I have a third method of finding these that may be suspect… I use Pixsy — the service well slammed by Doctorow as being the leverage tool of Copyleft Trolls. At one time a pixsy service was provided for free with Flickr Pro (apparently that partnership is severed but my account still works). However it does it, I get regular reports now pegging more than 7000 matches on my 70000+ flickr photos… none of which I would ever use their Take Action button
Every other once in a while, I poke through, just out of curiosity, and take maybe 30 minutes to find a few that I can add to my Reused Photos album. Over lunch today I started added a few and noticed I was very close to the 300 mark in that album, and it just so happened, that after adding number 299, I landed on this report:
which translates as “Is Your Dog Depressed?” No, the featured photo is not mine, but it’s there towards the bottom:
Well, of course this is nifty. I have to admit that Pixsy finds my photos in places I would never ever stumble into them- hobby sites, articles, gardening sites, catalogs, I found my old Brownie camera photo in a really neat Norwegian camera page. A photo of an old phone? It’s in an Argentinean news article about phone nostalgia.
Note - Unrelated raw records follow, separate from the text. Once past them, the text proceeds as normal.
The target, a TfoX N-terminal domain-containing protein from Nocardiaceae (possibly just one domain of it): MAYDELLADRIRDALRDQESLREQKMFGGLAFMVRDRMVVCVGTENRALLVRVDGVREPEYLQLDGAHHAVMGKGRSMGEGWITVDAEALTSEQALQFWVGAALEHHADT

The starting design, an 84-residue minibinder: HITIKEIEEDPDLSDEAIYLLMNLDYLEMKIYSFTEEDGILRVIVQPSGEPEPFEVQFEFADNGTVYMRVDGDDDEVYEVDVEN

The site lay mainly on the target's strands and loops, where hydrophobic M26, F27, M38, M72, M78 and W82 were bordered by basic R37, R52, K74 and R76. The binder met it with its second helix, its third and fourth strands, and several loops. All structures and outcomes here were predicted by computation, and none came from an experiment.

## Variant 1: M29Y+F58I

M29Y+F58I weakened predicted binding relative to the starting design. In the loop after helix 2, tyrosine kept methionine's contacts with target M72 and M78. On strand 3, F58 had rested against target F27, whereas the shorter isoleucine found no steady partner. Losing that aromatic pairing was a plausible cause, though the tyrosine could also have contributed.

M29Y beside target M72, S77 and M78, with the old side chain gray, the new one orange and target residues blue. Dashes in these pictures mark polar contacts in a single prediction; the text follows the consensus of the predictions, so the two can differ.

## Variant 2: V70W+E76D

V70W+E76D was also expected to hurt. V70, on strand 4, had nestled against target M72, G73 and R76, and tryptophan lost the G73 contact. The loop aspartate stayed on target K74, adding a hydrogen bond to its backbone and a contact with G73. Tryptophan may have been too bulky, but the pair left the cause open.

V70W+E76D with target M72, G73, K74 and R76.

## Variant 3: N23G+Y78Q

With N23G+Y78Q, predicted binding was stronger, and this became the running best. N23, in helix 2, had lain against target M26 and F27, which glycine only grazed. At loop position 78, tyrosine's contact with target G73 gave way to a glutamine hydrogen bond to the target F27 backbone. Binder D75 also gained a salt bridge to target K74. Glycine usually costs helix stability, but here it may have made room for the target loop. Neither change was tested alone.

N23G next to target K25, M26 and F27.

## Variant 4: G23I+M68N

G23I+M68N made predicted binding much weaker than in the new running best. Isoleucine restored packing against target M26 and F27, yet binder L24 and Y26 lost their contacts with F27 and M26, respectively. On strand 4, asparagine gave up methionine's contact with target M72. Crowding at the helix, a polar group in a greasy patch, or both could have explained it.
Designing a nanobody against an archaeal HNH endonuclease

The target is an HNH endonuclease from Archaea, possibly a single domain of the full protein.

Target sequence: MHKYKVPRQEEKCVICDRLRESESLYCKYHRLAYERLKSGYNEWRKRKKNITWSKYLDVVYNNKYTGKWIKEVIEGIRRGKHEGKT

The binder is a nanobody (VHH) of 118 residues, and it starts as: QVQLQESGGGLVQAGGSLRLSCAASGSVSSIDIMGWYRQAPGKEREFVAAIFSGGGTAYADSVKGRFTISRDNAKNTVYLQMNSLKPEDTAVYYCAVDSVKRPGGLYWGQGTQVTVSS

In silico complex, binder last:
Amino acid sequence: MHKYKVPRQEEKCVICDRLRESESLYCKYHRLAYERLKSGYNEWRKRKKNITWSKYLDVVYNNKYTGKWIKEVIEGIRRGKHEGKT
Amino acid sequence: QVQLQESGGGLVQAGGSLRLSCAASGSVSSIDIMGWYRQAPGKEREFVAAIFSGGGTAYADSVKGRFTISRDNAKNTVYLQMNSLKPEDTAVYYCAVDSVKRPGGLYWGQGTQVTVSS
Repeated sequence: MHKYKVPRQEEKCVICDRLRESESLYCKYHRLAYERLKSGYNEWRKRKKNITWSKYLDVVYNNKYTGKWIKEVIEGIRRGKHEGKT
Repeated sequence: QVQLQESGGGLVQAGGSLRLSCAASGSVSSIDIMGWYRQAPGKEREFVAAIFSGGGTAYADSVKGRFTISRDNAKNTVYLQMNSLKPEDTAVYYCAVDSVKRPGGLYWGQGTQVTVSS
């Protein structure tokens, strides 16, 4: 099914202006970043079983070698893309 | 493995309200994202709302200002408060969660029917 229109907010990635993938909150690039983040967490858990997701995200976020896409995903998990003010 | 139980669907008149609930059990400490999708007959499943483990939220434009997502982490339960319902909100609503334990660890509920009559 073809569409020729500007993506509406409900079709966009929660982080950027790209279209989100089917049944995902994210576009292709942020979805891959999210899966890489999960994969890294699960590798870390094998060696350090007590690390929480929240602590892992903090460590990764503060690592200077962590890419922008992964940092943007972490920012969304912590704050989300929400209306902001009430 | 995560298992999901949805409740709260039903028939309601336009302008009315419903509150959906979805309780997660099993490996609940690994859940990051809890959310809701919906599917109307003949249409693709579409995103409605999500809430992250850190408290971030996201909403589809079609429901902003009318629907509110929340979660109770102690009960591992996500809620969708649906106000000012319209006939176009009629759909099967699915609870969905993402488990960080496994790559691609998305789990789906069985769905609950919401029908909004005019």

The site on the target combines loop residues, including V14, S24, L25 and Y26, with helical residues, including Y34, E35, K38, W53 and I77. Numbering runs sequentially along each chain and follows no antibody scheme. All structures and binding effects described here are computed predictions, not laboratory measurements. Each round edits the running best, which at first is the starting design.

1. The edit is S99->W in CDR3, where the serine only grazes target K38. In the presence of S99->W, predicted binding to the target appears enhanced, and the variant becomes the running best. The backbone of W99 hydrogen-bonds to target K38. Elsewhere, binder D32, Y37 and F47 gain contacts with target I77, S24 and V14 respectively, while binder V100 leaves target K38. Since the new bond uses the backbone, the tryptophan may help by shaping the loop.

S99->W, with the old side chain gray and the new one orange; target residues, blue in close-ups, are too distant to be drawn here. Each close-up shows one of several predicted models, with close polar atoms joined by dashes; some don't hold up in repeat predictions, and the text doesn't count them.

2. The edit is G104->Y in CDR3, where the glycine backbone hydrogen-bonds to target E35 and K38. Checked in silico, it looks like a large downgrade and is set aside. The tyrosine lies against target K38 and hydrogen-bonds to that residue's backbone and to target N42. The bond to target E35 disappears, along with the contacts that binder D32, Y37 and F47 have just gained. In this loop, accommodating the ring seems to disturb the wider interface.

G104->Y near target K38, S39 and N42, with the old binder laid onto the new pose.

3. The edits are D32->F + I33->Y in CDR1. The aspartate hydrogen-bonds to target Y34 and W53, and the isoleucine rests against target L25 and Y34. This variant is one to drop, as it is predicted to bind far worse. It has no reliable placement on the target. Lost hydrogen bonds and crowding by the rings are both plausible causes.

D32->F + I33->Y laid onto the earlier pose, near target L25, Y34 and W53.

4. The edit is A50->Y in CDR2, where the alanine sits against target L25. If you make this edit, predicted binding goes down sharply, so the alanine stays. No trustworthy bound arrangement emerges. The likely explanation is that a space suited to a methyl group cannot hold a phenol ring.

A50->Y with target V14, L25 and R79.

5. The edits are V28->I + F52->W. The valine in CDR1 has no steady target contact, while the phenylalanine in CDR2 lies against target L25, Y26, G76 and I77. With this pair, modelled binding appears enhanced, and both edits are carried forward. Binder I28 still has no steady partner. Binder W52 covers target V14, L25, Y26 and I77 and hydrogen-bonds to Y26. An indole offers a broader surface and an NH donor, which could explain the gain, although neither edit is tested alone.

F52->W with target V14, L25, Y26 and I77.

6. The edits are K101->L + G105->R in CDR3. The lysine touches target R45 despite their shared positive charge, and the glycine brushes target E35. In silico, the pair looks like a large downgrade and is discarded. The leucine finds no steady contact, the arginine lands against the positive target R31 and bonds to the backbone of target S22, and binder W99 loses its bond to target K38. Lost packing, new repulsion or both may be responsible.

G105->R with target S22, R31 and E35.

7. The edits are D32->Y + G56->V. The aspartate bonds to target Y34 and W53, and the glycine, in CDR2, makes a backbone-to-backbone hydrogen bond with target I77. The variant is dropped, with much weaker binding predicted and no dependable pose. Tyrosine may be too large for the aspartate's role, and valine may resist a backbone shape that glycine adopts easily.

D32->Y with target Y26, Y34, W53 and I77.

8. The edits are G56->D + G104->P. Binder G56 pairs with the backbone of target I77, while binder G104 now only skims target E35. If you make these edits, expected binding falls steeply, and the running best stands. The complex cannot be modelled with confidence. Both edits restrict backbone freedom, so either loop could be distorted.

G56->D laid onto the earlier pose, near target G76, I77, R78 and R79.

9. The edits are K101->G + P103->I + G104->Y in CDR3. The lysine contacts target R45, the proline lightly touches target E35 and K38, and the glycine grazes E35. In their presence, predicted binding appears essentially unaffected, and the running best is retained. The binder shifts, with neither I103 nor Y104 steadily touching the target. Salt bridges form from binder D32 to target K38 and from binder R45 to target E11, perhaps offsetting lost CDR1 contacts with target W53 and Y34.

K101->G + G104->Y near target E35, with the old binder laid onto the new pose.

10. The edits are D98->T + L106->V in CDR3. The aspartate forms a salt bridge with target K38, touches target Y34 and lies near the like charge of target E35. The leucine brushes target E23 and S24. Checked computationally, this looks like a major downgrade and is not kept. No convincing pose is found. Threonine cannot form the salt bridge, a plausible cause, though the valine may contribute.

The thing I am enjoying here is a refreshing break from current emphasis on stuff that trends, gets views, etc, I am flying out to the glorious quirky human long tail of the web.
The other thing I notice is the range of attribution styles (of course none are required since most of my photos are licensed CC0). If there is an attribution, it’s usually with my name, maybe the word flickr. If there is a link, its rarely for the image itself– a link to my flickr profile is not much use. Almost never does one see a license. So the typical attributions are far from a perfect TASL.
But that dog, at the 300th found reused photo? Not sad at all.